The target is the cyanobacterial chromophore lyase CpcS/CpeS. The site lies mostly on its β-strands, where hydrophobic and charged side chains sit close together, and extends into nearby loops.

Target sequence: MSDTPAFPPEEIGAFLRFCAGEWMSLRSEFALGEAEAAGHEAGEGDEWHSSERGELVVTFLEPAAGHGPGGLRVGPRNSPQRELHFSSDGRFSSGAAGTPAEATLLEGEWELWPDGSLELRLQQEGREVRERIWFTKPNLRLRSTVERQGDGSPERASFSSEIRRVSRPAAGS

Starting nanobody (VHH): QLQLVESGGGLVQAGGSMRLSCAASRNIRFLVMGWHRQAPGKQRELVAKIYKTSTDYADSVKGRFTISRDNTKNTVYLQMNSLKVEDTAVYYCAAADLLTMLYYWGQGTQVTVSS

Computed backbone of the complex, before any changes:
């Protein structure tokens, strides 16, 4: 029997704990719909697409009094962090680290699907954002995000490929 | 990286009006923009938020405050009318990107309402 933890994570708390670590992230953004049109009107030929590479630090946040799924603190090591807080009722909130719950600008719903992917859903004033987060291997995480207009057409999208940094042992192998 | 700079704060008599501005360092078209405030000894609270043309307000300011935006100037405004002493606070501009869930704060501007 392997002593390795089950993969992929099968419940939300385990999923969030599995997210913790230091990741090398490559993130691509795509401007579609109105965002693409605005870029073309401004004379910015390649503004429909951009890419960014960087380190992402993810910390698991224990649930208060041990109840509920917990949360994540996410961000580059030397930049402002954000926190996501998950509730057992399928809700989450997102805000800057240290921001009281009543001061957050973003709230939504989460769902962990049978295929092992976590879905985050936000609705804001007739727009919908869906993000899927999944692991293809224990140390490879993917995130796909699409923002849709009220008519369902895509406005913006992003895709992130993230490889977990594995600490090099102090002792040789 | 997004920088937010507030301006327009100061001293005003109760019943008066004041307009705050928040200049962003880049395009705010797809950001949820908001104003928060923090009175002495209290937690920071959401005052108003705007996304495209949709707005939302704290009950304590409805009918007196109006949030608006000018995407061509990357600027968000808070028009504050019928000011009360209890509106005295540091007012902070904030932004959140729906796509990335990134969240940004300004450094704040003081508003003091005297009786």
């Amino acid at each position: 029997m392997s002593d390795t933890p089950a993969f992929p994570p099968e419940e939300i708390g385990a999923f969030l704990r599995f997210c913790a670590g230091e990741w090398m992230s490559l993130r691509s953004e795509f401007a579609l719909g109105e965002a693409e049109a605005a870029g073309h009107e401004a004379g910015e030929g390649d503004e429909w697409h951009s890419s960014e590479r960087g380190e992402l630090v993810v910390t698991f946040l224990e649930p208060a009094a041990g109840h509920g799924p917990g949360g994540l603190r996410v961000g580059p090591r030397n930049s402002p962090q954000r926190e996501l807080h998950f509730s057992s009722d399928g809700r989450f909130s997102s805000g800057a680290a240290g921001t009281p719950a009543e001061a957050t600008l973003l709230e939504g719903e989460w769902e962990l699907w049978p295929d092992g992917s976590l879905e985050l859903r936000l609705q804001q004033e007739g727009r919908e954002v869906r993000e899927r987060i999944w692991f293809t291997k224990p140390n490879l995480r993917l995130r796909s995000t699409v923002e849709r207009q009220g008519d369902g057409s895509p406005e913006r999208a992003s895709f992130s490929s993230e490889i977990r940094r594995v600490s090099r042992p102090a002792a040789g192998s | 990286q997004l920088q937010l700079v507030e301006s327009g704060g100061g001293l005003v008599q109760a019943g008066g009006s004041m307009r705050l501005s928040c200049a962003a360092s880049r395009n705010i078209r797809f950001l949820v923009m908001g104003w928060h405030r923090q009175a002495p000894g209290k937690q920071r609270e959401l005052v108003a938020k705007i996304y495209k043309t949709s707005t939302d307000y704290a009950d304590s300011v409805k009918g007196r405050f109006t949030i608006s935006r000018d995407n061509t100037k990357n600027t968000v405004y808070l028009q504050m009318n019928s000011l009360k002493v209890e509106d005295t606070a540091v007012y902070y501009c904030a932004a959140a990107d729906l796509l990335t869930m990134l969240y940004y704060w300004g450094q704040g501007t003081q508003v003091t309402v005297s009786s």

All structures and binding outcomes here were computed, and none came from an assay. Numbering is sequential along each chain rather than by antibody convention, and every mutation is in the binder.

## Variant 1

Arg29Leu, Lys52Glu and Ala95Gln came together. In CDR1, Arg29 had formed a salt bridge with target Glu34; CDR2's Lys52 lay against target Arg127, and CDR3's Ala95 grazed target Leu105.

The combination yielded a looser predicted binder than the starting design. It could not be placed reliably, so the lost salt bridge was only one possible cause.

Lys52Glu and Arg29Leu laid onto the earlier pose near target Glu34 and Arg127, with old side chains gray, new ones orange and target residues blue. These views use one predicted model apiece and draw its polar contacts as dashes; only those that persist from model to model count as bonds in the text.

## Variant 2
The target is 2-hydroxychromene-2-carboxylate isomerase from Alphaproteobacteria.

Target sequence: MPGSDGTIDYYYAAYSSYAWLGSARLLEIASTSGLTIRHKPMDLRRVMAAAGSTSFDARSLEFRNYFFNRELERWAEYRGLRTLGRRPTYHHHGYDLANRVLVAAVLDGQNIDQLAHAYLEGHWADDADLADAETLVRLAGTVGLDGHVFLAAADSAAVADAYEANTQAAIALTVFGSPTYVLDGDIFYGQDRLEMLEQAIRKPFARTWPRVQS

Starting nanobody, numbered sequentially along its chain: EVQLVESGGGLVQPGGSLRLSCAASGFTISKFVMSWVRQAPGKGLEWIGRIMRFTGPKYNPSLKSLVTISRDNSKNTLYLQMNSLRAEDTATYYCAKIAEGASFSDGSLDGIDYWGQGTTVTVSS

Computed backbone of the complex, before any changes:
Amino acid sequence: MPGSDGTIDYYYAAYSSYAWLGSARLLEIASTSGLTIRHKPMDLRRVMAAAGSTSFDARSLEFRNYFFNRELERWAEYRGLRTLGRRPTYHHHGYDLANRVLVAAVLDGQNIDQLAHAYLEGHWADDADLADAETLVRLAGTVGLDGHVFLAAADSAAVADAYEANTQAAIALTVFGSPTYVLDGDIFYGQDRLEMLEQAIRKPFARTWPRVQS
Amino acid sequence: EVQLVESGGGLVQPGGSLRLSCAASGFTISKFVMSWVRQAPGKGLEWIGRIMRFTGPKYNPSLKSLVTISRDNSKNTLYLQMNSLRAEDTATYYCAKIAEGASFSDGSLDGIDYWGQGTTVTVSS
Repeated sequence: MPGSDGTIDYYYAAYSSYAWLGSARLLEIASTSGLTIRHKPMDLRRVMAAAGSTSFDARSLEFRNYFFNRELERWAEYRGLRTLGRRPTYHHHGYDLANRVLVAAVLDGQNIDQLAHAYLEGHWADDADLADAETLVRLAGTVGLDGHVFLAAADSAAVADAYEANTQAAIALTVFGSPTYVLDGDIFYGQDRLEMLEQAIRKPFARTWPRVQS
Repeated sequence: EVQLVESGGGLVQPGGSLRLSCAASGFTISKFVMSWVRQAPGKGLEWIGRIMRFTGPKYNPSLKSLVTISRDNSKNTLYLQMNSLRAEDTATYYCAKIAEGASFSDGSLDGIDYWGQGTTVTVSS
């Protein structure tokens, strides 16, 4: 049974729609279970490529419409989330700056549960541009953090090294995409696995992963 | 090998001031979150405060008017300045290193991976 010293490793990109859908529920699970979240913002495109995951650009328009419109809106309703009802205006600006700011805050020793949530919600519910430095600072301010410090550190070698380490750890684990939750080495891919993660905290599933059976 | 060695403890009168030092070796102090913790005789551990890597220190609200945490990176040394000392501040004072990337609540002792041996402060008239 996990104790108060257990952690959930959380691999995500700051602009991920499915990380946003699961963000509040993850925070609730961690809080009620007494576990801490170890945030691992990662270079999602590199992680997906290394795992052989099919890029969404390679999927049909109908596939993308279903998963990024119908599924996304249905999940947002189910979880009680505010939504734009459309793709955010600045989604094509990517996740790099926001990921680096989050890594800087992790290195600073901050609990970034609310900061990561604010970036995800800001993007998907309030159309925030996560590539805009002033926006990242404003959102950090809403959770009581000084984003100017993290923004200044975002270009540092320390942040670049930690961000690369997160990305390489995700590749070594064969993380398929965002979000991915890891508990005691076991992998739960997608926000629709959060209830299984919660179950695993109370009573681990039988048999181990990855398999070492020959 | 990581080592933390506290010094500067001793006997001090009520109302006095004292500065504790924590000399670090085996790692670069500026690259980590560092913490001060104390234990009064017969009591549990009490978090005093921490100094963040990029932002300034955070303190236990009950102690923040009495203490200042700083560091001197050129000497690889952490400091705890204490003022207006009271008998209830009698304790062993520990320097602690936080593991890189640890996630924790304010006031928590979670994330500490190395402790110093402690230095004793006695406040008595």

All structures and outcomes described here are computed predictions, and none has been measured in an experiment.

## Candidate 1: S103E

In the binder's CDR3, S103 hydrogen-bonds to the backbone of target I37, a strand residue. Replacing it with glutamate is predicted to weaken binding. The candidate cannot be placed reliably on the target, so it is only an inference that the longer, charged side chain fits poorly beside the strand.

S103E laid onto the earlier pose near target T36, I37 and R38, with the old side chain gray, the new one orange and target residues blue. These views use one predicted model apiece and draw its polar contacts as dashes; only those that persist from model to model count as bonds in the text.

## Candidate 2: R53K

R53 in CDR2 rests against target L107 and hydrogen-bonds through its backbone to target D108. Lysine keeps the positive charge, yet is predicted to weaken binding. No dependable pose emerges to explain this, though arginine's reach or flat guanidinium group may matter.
◆ ◆ ◆ ◆ ◆
*About this exercise*
The lines to copy are those in the records above containing the word "earlier".

*Reply to the exercise*
Lys52Glu and Arg29Leu laid onto the earlier pose near target Glu34 and Arg127, with old side chains gray, new ones orange and target residues blue. These views use one predicted model apiece and draw its polar contacts as dashes; only those that persist from model to model count as bonds in the text.
S103E laid onto the earlier pose near target T36, I37 and R38, with the old side chain gray, the new one orange and target residues blue. These views use one predicted model apiece and draw its polar contacts as dashes; only those that persist from model to model count as bonds in the text.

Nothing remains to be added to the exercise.